§ **PROBLEM DESCRIPTION**
Pictures are not part of the copy; retype all the records below exactly.

§ **MATERIAL PROVIDED**

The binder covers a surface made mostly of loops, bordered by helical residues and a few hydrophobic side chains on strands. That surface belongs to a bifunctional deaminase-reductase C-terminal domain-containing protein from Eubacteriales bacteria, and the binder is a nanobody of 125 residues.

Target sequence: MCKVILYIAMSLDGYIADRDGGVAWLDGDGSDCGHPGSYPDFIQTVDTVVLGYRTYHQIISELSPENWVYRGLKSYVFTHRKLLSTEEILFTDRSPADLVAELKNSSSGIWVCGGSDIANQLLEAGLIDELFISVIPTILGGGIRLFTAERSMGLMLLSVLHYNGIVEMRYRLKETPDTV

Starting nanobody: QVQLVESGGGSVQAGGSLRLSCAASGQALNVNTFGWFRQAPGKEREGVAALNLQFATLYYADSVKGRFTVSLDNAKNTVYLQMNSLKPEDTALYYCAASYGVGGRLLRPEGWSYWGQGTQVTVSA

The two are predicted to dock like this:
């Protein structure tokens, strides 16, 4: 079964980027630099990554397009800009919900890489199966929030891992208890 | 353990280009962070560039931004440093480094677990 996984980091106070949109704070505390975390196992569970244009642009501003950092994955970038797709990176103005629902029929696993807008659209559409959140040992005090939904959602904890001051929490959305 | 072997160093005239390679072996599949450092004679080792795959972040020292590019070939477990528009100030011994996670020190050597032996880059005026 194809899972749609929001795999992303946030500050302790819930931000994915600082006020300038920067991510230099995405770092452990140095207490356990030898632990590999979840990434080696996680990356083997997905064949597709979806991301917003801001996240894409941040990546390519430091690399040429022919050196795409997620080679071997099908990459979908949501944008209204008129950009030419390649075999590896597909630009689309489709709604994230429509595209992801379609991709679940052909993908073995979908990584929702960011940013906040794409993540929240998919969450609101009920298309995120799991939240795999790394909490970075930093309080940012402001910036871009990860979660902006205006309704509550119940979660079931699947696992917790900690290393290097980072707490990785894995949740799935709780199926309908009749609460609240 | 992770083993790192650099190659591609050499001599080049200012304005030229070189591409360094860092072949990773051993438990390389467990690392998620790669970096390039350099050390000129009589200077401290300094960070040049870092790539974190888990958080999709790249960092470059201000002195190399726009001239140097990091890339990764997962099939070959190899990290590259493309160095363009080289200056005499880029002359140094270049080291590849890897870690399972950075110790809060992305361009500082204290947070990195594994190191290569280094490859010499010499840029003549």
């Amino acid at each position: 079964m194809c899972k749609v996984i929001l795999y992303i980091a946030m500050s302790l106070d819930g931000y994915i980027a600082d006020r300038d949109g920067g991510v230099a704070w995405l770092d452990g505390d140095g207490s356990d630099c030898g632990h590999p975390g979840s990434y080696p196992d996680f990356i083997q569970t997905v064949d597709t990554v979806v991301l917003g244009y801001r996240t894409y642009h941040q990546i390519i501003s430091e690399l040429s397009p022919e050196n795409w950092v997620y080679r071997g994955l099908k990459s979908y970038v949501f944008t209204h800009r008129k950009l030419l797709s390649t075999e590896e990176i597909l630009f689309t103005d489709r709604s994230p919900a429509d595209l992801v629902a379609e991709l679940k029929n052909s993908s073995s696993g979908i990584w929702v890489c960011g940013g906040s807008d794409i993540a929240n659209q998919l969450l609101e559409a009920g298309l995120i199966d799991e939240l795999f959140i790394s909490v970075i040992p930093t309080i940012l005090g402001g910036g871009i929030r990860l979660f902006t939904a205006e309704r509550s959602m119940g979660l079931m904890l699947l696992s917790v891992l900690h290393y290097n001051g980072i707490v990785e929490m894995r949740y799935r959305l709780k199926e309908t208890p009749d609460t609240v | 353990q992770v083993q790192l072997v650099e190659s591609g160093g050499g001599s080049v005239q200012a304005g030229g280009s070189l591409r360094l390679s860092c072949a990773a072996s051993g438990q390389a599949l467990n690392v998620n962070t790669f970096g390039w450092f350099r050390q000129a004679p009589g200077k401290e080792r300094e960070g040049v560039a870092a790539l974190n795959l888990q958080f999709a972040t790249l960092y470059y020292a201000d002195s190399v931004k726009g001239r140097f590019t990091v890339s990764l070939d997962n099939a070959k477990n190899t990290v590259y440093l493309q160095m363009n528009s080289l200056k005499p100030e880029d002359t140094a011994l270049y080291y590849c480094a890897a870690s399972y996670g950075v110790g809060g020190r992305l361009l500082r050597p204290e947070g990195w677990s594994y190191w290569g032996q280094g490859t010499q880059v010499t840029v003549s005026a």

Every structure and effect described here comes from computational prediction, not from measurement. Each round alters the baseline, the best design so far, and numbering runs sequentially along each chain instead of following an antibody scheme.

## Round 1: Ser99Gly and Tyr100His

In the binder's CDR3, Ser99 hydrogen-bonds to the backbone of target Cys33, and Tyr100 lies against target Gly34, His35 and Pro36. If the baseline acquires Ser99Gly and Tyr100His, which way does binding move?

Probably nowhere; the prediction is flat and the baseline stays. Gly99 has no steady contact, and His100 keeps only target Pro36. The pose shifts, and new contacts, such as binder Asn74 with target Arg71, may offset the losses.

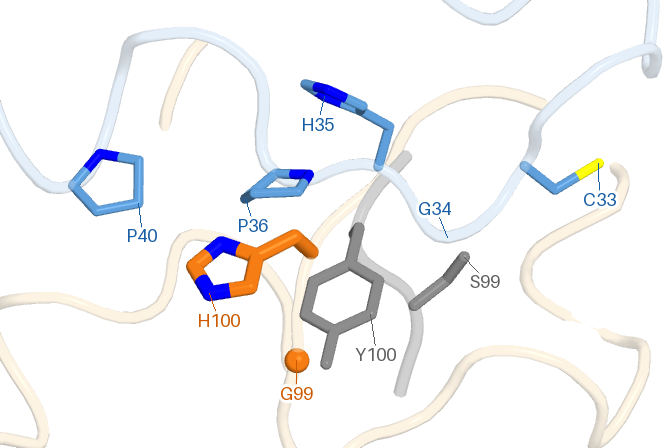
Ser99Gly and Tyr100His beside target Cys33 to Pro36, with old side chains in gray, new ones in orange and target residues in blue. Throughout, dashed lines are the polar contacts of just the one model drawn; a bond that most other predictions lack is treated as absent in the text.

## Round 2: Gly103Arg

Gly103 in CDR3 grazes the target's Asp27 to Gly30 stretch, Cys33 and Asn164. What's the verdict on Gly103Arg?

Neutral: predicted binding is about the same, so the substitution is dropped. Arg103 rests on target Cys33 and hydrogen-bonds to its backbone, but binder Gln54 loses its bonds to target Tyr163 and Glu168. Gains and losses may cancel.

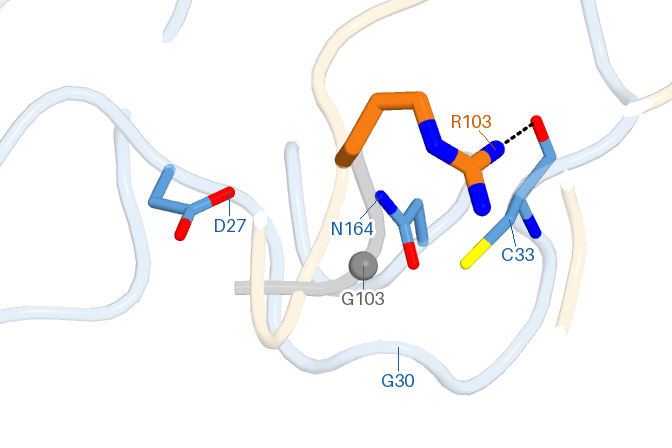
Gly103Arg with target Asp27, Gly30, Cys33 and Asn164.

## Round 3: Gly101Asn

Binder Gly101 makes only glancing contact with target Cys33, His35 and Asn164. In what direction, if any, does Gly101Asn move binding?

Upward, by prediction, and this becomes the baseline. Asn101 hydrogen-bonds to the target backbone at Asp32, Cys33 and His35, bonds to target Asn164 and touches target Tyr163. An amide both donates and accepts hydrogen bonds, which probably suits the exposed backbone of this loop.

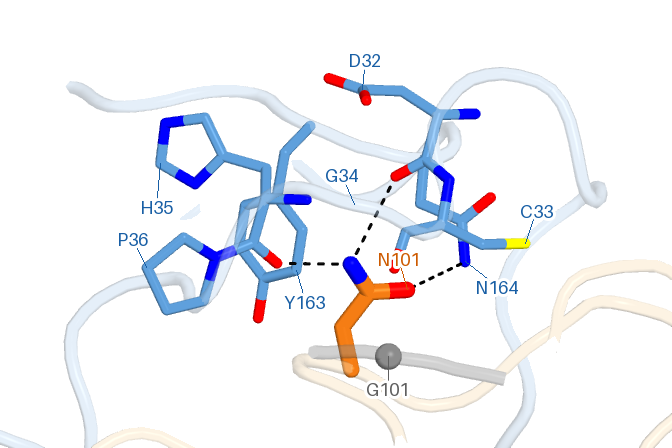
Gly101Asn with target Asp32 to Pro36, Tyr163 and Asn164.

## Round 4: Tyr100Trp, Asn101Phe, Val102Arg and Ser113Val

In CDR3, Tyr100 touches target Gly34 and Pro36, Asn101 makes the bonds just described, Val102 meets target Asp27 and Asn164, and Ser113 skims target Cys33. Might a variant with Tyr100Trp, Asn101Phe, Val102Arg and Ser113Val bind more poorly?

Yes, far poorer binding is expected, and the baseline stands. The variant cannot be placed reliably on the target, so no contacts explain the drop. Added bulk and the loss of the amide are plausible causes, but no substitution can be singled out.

§ **RESPONSE TO THE TASK**
The binder covers a surface made mostly of loops, bordered by helical residues and a few hydrophobic side chains on strands. That surface belongs to a bifunctional deaminase-reductase C-terminal domain-containing protein from Eubacteriales bacteria, and the binder is a nanobody of 125 residues.

Target sequence: MCKVILYIAMSLDGYIADRDGGVAWLDGDGSDCGHPGSYPDFIQTVDTVVLGYRTYHQIISELSPENWVYRGLKSYVFTHRKLLSTEEILFTDRSPADLVAELKNSSSGIWVCGGSDIANQLLEAGLIDELFISVIPTILGGGIRLFTAERSMGLMLLSVLHYNGIVEMRYRLKETPDTV

Starting nanobody: QVQLVESGGGSVQAGGSLRLSCAASGQALNVNTFGWFRQAPGKEREGVAALNLQFATLYYADSVKGRFTVSLDNAKNTVYLQMNSLKPEDTALYYCAASYGVGGRLLRPEGWSYWGQGTQVTVSA

The two are predicted to dock like this:
């Protein structure tokens, strides 16, 4: 079964980027630099990554397009800009919900890489199966929030891992208890 | 353990280009962070560039931004440093480094677990 996984980091106070949109704070505390975390196992569970244009642009501003950092994955970038797709990176103005629902029929696993807008659209559409959140040992005090939904959602904890001051929490959305 | 072997160093005239390679072996599949450092004679080792795959972040020292590019070939477990528009100030011994996670020190050597032996880059005026 194809899972749609929001795999992303946030500050302790819930931000994915600082006020300038920067991510230099995405770092452990140095207490356990030898632990590999979840990434080696996680990356083997997905064949597709979806991301917003801001996240894409941040990546390519430091690399040429022919050196795409997620080679071997099908990459979908949501944008209204008129950009030419390649075999590896597909630009689309489709709604994230429509595209992801379609991709679940052909993908073995979908990584929702960011940013906040794409993540929240998919969450609101009920298309995120799991939240795999790394909490970075930093309080940012402001910036871009990860979660902006205006309704509550119940979660079931699947696992917790900690290393290097980072707490990785894995949740799935709780199926309908009749609460609240 | 992770083993790192650099190659591609050499001599080049200012304005030229070189591409360094860092072949990773051993438990390389467990690392998620790669970096390039350099050390000129009589200077401290300094960070040049870092790539974190888990958080999709790249960092470059201000002195190399726009001239140097990091890339990764997962099939070959190899990290590259493309160095363009080289200056005499880029002359140094270049080291590849890897870690399972950075110790809060992305361009500082204290947070990195594994190191290569280094490859010499010499840029003549």
């Amino acid at each position: 079964m194809c899972k749609v996984i929001l795999y992303i980091a946030m500050s302790l106070d819930g931000y994915i980027a600082d006020r300038d949109g920067g991510v230099a704070w995405l770092d452990g505390d140095g207490s356990d630099c030898g632990h590999p975390g979840s990434y080696p196992d996680f990356i083997q569970t997905v064949d597709t990554v979806v991301l917003g244009y801001r996240t894409y642009h941040q990546i390519i501003s430091e690399l040429s397009p022919e050196n795409w950092v997620y080679r071997g994955l099908k990459s979908y970038v949501f944008t209204h800009r008129k950009l030419l797709s390649t075999e590896e990176i597909l630009f689309t103005d489709r709604s994230p919900a429509d595209l992801v629902a379609e991709l679940k029929n052909s993908s073995s696993g979908i990584w929702v890489c960011g940013g906040s807008d794409i993540a929240n659209q998919l969450l609101e559409a009920g298309l995120i199966d799991e939240l795999f959140i790394s909490v970075i040992p930093t309080i940012l005090g402001g910036g871009i929030r990860l979660f902006t939904a205006e309704r509550s959602m119940g979660l079931m904890l699947l696992s917790v891992l900690h290393y290097n001051g980072i707490v990785e929490m894995r949740y799935r959305l709780k199926e309908t208890p009749d609460t609240v | 353990q992770v083993q790192l072997v650099e190659s591609g160093g050499g001599s080049v005239q200012a304005g030229g280009s070189l591409r360094l390679s860092c072949a990773a072996s051993g438990q390389a599949l467990n690392v998620n962070t790669f970096g390039w450092f350099r050390q000129a004679p009589g200077k401290e080792r300094e960070g040049v560039a870092a790539l974190n795959l888990q958080f999709a972040t790249l960092y470059y020292a201000d002195s190399v931004k726009g001239r140097f590019t990091v890339s990764l070939d997962n099939a070959k477990n190899t990290v590259y440093l493309q160095m363009n528009s080289l200056k005499p100030e880029d002359t140094a011994l270049y080291y590849c480094a890897a870690s399972y996670g950075v110790g809060g020190r992305l361009l500082r050597p204290e947070g990195w677990s594994y190191w290569g032996q280094g490859t010499q880059v010499t840029v003549s005026a």

Every structure and effect described here comes from computational prediction, not from measurement. Each round alters the baseline, the best design so far, and numbering runs sequentially along each chain instead of following an antibody scheme.

## Round 1: Ser99Gly and Tyr100His

In the binder's CDR3, Ser99 hydrogen-bonds to the backbone of target Cys33, and Tyr100 lies against target Gly34, His35 and Pro36. If the baseline acquires Ser99Gly and Tyr100His, which way does binding move?

Probably nowhere; the prediction is flat and the baseline stays. Gly99 has no steady contact, and His100 keeps only target Pro36. The pose shifts, and new contacts, such as binder Asn74 with target Arg71, may offset the losses.

Ser99Gly and Tyr100His beside target Cys33 to Pro36, with old side chains in gray, new ones in orange and target residues in blue. Throughout, dashed lines are the polar contacts of just the one model drawn; a bond that most other predictions lack is treated as absent in the text.

## Round 2: Gly103Arg

Gly103 in CDR3 grazes the target's Asp27 to Gly30 stretch, Cys33 and Asn164. What's the verdict on Gly103Arg?

Neutral: predicted binding is about the same, so the substitution is dropped. Arg103 rests on target Cys33 and hydrogen-bonds to its backbone, but binder Gln54 loses its bonds to target Tyr163 and Glu168. Gains and losses may cancel.

Gly103Arg with target Asp27, Gly30, Cys33 and Asn164.

## Round 3: Gly101Asn

Binder Gly101 makes only glancing contact with target Cys33, His35 and Asn164. In what direction, if any, does Gly101Asn move binding?

Upward, by prediction, and this becomes the baseline. Asn101 hydrogen-bonds to the target backbone at Asp32, Cys33 and His35, bonds to target Asn164 and touches target Tyr163. An amide both donates and accepts hydrogen bonds, which probably suits the exposed backbone of this loop.

Gly101Asn with target Asp32 to Pro36, Tyr163 and Asn164.

## Round 4: Tyr100Trp, Asn101Phe, Val102Arg and Ser113Val

In CDR3, Tyr100 touches target Gly34 and Pro36, Asn101 makes the bonds just described, Val102 meets target Asp27 and Asn164, and Ser113 skims target Cys33. Might a variant with Tyr100Trp, Asn101Phe, Val102Arg and Ser113Val bind more poorly?

Yes, far poorer binding is expected, and the baseline stands. The variant cannot be placed reliably on the target, so no contacts explain the drop. Added bulk and the loss of the amide are plausible causes, but no substitution can be singled out.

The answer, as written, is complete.